A team of researchers have completed the genome sequencing and analysis of the endangered Chinese alligator, making it the first published crocodilian genome and offering a new look into how the land-based reptile has come to adapt to its watery environment over time.
Published in the journal Cell Research, the study was conducted by scientists from Zhejiang University and BGI who collected a Chinese alligator sample from Changxing Yinjiabian Chinese Alligator Nature Reserve in Zhejiang Province, China.
The resulting genomic data offers DNA-level evidence as to why the creature can hold its breath under water for an extended period of time, including the duplication of the bicarbonate-binding hemoglobin gene and positively selected energy metabolism, among other things.
The scientists were also able to identify the genetic signatures of the alligator's powerful sensory and immune system.
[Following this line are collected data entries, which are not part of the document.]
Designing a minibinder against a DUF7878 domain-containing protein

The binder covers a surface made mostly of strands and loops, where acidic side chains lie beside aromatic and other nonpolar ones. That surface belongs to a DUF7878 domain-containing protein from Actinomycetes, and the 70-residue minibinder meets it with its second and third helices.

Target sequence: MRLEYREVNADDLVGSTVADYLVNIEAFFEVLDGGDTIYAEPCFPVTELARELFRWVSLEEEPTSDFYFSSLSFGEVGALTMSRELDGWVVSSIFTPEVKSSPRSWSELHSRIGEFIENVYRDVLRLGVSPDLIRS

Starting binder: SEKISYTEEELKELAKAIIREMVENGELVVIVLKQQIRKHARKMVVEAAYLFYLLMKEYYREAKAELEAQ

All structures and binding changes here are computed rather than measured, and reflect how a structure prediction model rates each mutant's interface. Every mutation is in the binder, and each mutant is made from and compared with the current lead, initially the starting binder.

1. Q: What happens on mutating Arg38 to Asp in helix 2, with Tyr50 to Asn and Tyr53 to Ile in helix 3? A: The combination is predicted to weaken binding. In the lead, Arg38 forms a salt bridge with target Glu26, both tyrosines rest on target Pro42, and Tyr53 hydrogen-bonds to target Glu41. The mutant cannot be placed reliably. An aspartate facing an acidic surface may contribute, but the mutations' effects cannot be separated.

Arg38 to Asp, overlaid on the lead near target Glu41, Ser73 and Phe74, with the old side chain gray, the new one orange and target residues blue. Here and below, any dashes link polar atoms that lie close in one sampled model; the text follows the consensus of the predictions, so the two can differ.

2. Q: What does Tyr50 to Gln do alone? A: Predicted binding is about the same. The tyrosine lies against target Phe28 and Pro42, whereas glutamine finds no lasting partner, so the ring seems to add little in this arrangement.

Combined, the data the team collected all points toward a "co-evolution of multiple systems specific to the back-to-the-water transition," according to a press release on the study.
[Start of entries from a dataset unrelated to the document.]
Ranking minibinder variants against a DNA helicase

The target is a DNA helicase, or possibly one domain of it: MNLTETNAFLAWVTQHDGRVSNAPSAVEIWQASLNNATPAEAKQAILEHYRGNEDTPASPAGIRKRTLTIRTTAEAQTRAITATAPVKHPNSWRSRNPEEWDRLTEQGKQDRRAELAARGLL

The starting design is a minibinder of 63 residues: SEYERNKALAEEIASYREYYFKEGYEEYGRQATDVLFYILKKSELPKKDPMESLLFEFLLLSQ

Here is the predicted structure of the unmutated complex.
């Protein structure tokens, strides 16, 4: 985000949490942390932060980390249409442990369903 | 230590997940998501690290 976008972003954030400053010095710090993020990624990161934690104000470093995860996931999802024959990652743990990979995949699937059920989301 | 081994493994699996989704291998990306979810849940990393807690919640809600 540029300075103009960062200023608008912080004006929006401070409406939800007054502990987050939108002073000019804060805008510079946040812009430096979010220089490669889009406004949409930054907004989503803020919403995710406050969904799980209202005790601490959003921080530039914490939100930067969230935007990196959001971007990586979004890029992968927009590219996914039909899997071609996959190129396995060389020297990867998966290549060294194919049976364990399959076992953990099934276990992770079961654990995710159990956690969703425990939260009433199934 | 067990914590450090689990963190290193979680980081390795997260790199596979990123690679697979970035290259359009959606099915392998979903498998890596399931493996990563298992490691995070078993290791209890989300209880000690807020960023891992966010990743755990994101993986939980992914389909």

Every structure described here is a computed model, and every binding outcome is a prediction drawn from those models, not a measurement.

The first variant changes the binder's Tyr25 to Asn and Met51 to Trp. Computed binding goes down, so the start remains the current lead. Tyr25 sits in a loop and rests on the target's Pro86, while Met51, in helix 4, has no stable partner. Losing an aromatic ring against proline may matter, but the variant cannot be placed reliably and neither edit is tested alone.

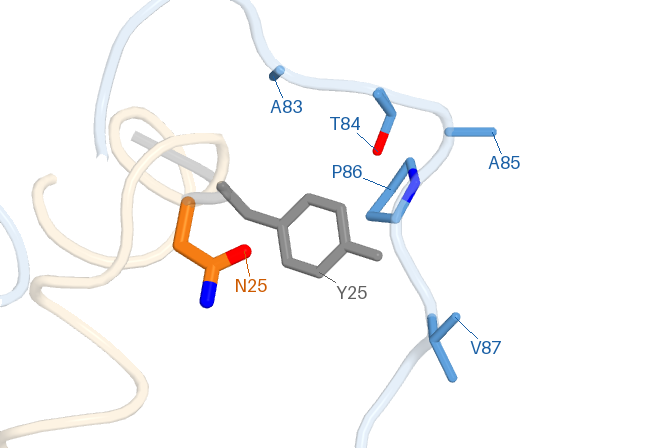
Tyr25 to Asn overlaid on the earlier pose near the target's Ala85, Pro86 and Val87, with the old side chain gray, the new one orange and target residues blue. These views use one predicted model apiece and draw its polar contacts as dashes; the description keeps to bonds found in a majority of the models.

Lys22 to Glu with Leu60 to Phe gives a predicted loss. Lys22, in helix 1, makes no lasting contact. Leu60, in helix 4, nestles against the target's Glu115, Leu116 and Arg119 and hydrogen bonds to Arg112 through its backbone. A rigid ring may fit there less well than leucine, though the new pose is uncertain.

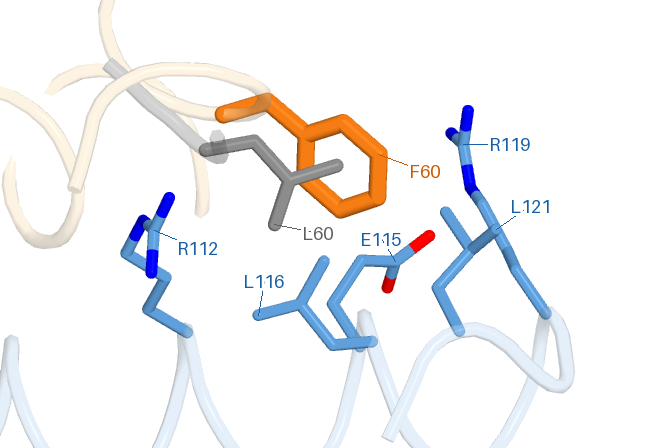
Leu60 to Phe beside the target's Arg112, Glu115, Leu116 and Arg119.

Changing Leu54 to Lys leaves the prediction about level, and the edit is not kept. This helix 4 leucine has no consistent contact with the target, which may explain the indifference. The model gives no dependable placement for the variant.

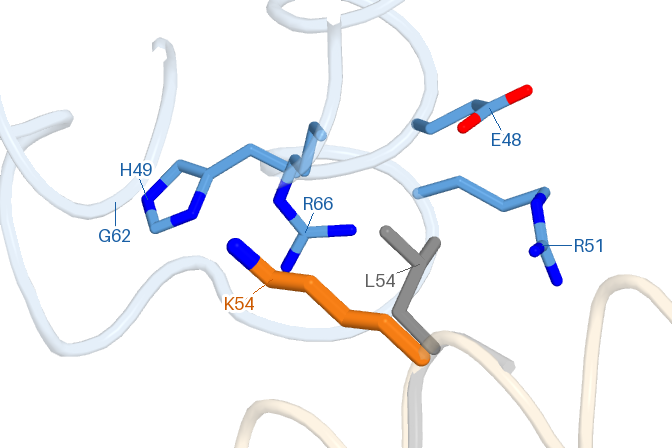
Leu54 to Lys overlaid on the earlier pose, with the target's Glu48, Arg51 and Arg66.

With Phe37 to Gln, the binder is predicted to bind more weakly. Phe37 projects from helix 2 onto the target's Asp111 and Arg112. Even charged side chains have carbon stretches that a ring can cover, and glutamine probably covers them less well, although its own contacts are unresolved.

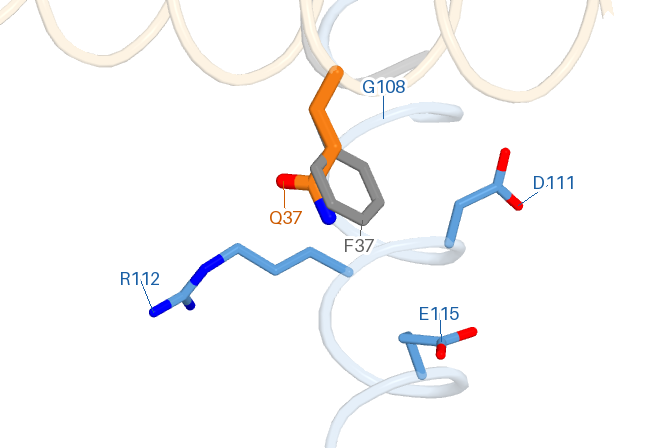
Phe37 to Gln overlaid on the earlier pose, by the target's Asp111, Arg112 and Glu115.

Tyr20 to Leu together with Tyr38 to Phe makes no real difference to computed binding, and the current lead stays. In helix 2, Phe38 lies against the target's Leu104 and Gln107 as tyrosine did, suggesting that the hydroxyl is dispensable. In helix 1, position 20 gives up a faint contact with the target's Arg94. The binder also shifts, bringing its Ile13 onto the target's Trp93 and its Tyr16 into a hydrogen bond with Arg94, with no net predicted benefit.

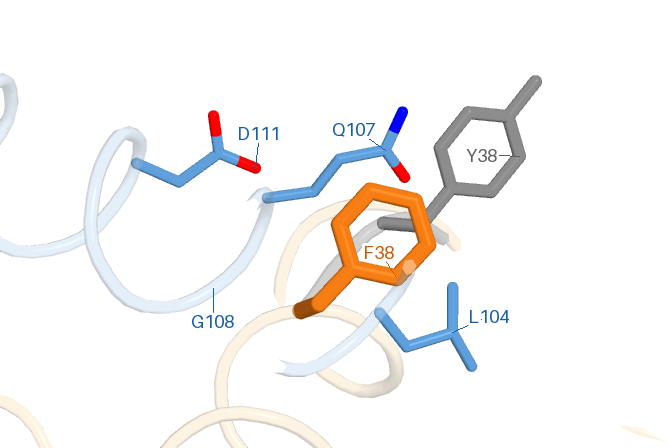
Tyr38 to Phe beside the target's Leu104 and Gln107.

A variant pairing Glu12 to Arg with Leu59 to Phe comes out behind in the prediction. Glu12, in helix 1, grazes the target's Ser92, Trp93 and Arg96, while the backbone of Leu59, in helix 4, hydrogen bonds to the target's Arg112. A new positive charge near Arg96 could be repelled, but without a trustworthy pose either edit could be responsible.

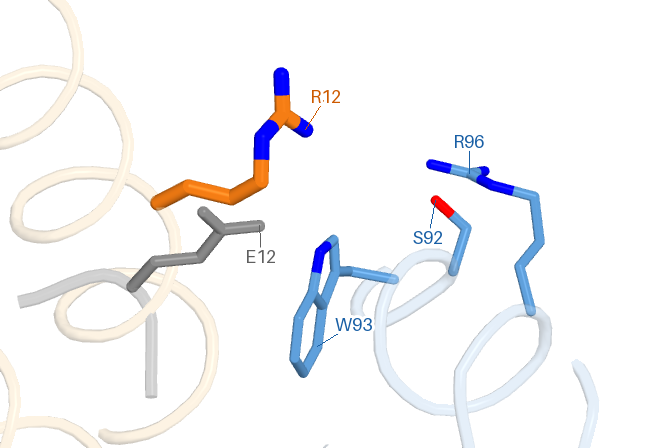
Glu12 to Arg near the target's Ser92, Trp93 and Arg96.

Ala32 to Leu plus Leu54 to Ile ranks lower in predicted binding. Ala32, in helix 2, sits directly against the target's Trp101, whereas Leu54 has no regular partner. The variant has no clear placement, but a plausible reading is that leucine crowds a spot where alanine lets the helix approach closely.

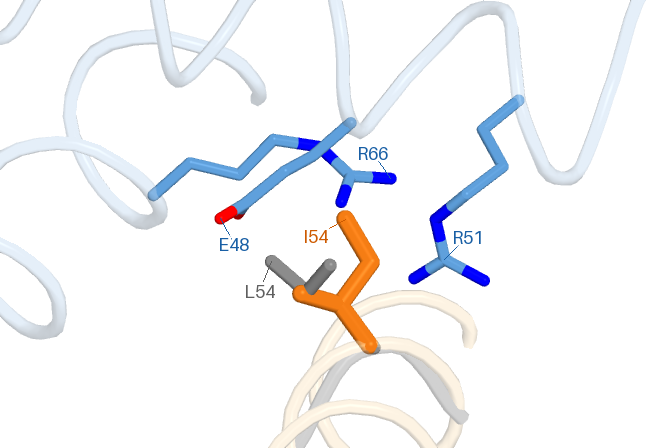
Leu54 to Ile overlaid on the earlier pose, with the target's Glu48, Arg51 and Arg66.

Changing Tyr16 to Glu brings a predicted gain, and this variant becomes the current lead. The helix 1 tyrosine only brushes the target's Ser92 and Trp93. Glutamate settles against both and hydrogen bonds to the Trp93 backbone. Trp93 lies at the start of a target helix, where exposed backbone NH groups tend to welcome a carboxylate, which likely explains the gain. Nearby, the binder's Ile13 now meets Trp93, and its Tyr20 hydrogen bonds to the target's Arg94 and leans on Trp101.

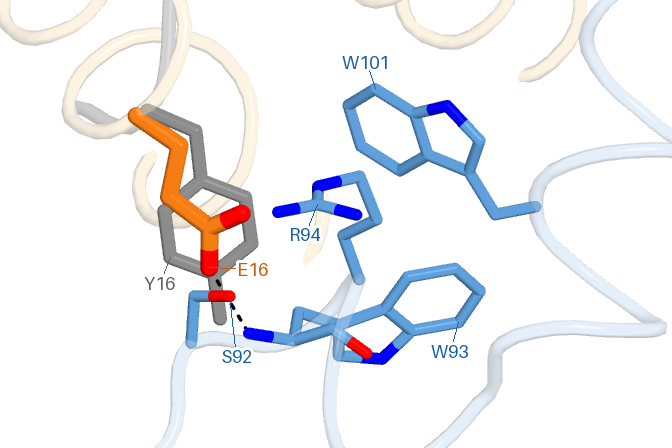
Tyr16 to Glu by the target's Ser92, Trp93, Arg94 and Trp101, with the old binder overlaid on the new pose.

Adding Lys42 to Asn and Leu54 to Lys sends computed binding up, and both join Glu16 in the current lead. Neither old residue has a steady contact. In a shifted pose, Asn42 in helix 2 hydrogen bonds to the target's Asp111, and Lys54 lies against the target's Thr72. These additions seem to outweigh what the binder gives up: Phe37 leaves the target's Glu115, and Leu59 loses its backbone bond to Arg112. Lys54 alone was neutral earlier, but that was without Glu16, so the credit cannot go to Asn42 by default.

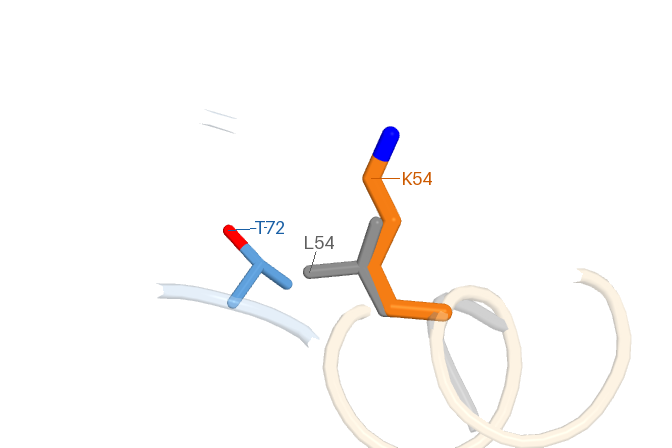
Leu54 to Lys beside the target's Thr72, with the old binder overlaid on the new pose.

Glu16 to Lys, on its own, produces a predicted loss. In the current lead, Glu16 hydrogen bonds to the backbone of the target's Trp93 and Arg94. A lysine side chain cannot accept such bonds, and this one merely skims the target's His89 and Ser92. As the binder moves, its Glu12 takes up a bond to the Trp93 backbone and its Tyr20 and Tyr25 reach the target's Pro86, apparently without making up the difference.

Furthermore, as the Chinese alligator exhibits temperature-dependent sex determination (TSD), the study marks the first sequencing of a TSD species' genome, which, the scientists argue, "will have great implication in resolving sex chromosome evolution."
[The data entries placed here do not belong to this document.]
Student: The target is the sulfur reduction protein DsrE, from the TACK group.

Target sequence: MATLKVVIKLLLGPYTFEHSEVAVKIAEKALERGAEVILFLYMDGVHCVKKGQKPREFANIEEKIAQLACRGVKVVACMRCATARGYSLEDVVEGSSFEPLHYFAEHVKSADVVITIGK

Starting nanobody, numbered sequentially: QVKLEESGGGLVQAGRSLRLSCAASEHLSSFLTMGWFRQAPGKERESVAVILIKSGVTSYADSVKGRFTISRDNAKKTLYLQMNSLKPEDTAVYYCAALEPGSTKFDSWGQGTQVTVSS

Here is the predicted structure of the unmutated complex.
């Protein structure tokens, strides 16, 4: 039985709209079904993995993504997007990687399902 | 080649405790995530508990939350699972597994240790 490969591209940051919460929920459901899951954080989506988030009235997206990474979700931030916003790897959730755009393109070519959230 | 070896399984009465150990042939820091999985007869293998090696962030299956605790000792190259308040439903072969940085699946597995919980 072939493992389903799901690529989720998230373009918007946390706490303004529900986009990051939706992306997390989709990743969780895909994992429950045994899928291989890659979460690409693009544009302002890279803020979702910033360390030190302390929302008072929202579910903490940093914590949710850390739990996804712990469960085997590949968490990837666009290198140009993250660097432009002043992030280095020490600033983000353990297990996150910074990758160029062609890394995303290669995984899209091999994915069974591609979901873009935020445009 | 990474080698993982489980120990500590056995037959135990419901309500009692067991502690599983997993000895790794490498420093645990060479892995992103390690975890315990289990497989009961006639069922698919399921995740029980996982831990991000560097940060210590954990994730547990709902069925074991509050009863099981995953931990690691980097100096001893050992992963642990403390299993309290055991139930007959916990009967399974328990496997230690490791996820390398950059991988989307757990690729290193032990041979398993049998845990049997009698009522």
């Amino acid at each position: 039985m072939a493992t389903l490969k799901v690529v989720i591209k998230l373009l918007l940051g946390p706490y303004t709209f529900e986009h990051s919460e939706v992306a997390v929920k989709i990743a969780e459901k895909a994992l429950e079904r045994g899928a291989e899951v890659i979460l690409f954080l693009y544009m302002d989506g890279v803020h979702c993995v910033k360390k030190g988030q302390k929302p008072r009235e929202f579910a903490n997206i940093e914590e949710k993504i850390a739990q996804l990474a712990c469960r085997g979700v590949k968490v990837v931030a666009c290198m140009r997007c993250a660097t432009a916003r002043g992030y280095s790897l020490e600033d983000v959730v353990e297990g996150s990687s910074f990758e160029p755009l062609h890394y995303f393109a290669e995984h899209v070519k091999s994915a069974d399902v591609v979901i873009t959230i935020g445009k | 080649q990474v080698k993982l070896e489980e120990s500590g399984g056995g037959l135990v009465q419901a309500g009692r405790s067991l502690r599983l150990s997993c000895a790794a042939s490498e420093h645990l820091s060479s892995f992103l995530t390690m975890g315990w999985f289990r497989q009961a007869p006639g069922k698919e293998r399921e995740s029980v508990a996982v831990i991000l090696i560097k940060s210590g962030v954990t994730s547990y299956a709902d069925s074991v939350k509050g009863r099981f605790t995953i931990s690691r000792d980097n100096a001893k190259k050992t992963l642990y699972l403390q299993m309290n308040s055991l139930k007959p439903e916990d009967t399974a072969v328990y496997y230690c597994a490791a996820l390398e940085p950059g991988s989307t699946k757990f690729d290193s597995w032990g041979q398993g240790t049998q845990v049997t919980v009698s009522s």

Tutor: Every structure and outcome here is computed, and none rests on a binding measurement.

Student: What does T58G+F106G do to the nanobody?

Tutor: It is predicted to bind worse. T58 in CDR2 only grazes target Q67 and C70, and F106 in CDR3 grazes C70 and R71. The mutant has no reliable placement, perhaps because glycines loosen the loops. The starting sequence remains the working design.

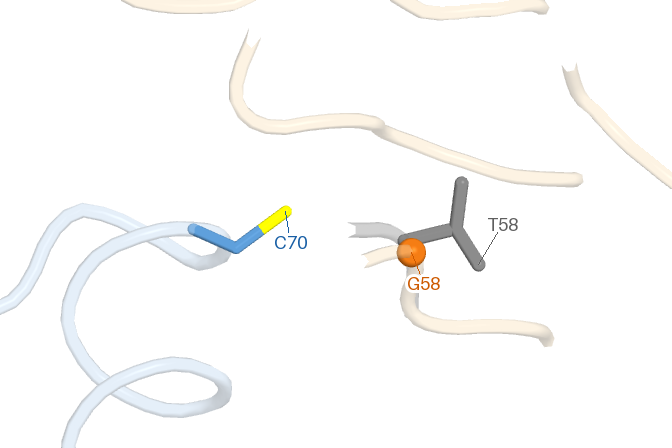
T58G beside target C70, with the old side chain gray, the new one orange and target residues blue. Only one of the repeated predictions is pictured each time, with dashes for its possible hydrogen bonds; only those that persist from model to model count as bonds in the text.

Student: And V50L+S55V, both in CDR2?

With just 100 or so left in the wild and 10,000 in captivity, the Chinese alligator ranks as one of the world's critically endangered species. For this reason, scientists are eager to understand its unique ability to live in both water and land habitats as well as increase their ability to save it from extinction.
"The accomplishment of the Chinese alligator genome is significant for understanding its adaptation for both aquatic and terrestrial environments, and more importantly, for the conservation of such an endangered species," Shengkai Pan, Project manager from BGI, said.